他拍了拍老冯的肩膀,又说:“有点不像你了啊,老冯,怜香惜玉了?”
“她和我女儿差不多大。”
王兴点点头,又摇摇头,走开了。
晚上老冯在食堂刨饭的时候,王兴把餐盘端到他旁边。
“这案子你很拼,”王兴说了一句老冯不完全明白的话,“是真的上心。”
“快退休了,这辈子抓不到几把能拼的了。”老冯嚼着饭,含混地说。
“按理说是好事。我常常自己琢磨,干这一行,什么样的心态最好。老冯你从前那个样子呢,太靠左了一点,如果什么事都贴着案子里人的心思走,又太靠右了,中间好。”
“你说情和理?”
“一头是火,一头是冰。年轻的时候我也觉得,人心么都是相通的,杀人犯的心情也不是不能理解的,通了心共了情,那不是容易破案吗?”
“不是吗?”
“年纪越大,越觉得未必如此。我是说,其实你到不了别人那一头的。”
王兴泼了几粒饭在桌上。
“我,你,李善斌,李怡诺。”
他用筷子蘸了点海带蛋花汤,在每一粒米之间都划了一道线,将它们彼此分隔。
“一个人是一个人。要破案子,知道爱知道恨就行了,够分析了,别把心贴过去,其实咱也贴不过去。”
王兴几口把饭扒完,留下瞧着饭粒的老冯先走了。
其实王兴比老冯小了近十岁,但王兴四十岁时候的这番感悟,老冯五十岁了,才依稀明白个大半。
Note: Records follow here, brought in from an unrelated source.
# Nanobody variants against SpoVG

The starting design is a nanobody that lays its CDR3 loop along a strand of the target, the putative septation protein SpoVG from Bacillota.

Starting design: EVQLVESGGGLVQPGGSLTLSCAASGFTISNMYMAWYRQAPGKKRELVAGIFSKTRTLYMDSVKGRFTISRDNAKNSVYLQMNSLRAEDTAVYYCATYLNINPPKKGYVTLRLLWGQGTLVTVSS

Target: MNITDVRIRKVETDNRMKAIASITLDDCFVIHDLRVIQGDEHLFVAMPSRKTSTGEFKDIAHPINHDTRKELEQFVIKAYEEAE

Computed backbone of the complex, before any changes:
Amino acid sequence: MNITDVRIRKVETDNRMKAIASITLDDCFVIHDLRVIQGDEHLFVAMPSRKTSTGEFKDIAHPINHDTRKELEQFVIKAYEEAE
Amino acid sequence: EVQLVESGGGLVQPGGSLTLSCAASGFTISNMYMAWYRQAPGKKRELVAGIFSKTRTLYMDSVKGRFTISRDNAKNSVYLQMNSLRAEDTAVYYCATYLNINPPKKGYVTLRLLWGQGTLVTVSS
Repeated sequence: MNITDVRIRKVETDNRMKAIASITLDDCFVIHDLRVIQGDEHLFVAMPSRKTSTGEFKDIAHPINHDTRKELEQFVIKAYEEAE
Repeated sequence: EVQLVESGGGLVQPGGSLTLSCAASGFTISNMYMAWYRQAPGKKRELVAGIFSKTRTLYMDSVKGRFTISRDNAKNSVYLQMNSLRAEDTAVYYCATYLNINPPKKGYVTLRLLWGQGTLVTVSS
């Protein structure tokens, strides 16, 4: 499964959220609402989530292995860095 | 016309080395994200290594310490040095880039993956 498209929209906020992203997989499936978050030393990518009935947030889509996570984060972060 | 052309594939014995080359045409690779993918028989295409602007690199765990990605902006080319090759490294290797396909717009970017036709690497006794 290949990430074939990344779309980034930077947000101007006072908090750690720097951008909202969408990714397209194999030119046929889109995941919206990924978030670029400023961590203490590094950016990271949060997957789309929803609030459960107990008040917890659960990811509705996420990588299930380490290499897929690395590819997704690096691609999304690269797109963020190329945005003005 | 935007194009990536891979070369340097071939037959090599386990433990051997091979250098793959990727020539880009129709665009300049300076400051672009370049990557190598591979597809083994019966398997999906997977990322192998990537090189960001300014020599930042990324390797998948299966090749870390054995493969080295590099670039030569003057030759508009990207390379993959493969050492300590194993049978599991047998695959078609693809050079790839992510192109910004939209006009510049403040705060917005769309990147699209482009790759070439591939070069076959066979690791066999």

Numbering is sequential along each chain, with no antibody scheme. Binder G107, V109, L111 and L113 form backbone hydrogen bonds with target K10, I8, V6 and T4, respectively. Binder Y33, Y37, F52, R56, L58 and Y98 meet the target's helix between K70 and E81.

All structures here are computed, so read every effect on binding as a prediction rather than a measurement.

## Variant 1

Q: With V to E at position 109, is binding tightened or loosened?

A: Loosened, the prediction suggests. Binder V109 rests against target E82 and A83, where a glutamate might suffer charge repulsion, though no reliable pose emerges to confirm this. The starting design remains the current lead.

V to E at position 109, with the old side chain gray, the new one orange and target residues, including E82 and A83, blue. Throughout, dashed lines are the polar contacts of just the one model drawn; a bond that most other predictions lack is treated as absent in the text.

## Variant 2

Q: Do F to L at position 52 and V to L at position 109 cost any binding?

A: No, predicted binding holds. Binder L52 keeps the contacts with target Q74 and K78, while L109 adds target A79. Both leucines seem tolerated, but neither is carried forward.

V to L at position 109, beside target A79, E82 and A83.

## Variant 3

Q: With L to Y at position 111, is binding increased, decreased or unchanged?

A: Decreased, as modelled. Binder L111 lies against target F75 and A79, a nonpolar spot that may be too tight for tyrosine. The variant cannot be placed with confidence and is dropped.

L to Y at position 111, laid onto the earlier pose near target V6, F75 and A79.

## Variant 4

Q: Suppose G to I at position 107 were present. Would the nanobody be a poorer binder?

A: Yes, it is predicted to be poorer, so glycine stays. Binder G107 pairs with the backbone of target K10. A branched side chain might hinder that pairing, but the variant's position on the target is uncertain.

老冯小时候,社会学老师说人是社会性动物,天生是要扎堆凑群的,是要交流沟通情感的。他不那么觉得,后来知道自己情感缺失,也就相信了。近两年心头松动,会去想女儿和前妻了,应该是会觉得人和人近了吧,但好像又不是那样。
王兴的那几道线,不是把几个人分隔开,他说的是鸿沟吧。老冯想不到其他的词。一个人在这个世界上走得时间久了,会在脚下趟出自己的路,对他人来说,就是鸿沟。每个人,都是一条鸿沟。往别人鸿沟上搭桥要小心,别翻下去,这是王兴的意思吧。
老冯走到专案室门外,听见里面一片喧哗,进了门才知道,就刚刚,内裤的归属确定了,证实为时灵仪所有。区精神卫生中心三年前收治过一名病人,年龄外貌都和时灵仪相符,家属联系人是李善斌。这个病人的登记姓名是王雪莹,据护士回忆,她有一次听李善斌称呼王雪莹为“灵仪”,而王雪莹也曾漏过一次口风说自己另有名字。基本可以判定时灵仪用了假证件住院,原因不得而知。
老冯问王兴,这下够不够通缉。王兴犹豫再三。尽管确定了被害人身份,但还是缺乏直接的证物证人,连动机都不明确,这个通缉令估计还是搞不定。
晚上八点四十,没有电话预约,老冯突击造访李家。
进门之前,他还在盘算是单刀直入又或旁敲侧击,想得过于入神,单薄的木门却一直没有打开。他以为自己忘了敲门,一抬手,门开了。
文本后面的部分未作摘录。